## PROBLEM
The word "Interviewer" marks the lines to find; copy every such line from the data below.

*** Opening PROVIDED DATA ***

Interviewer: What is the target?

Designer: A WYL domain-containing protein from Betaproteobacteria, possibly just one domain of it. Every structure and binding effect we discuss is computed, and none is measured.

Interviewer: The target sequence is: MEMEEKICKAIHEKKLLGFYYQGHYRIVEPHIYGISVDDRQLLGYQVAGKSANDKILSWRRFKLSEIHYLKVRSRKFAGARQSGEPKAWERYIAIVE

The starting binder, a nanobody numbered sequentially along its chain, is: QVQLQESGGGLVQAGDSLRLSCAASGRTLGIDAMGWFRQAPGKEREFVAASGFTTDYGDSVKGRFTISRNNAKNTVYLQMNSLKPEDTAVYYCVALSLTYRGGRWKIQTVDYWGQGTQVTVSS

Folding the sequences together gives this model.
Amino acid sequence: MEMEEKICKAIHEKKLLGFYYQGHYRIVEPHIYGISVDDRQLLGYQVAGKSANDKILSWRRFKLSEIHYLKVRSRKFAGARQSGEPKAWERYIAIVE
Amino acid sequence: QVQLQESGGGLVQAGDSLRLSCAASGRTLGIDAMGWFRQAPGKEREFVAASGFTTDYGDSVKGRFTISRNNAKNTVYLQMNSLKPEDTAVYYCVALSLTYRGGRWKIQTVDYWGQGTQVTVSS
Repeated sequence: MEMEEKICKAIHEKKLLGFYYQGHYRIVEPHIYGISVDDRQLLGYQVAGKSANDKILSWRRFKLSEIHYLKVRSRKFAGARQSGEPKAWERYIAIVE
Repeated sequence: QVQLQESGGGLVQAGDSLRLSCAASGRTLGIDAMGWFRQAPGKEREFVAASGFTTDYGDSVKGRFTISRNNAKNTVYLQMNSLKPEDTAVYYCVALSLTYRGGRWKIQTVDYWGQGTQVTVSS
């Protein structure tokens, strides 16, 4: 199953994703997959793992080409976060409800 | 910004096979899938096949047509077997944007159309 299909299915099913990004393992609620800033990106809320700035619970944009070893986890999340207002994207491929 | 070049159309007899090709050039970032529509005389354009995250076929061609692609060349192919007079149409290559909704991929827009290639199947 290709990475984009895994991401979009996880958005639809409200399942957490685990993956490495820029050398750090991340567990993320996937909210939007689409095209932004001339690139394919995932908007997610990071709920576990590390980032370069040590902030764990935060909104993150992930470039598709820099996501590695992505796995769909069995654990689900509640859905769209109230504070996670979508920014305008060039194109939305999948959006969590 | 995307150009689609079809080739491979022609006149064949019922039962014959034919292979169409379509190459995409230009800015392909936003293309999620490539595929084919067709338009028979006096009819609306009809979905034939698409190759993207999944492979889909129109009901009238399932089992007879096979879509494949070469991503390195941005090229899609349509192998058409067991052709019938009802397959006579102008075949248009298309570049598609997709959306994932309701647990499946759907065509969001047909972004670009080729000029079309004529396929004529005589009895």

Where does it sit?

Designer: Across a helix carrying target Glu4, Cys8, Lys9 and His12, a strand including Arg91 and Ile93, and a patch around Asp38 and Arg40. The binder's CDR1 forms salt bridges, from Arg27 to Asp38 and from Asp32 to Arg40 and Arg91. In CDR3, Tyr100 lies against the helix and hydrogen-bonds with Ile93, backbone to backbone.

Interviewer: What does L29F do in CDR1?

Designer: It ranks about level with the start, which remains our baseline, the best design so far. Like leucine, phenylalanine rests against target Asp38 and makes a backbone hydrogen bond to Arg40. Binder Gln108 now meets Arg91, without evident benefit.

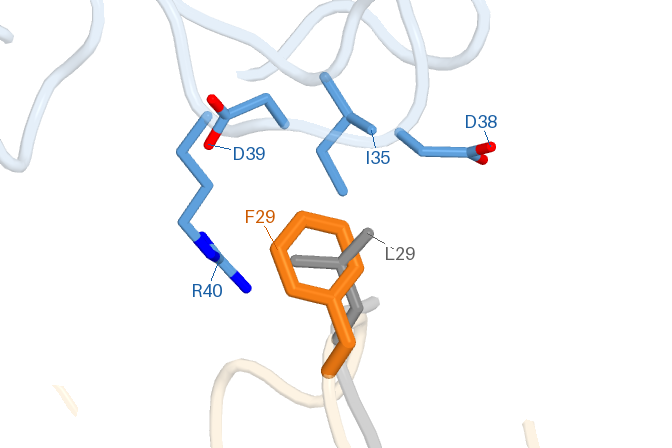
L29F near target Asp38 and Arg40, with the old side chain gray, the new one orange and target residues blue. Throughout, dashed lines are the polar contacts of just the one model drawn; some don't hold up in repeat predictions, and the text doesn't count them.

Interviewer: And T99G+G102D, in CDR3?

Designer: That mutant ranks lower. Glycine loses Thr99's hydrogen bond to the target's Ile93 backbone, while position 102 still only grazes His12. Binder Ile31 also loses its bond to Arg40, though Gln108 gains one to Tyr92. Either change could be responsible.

*** Closing PROVIDED DATA ***

## WRITTEN REPLY
Interviewer: What is the target?
Interviewer: The target sequence is: MEMEEKICKAIHEKKLLGFYYQGHYRIVEPHIYGISVDDRQLLGYQVAGKSANDKILSWRRFKLSEIHYLKVRSRKFAGARQSGEPKAWERYIAIVE
Interviewer: What does L29F do in CDR1?
Interviewer: And T99G+G102D, in CDR3?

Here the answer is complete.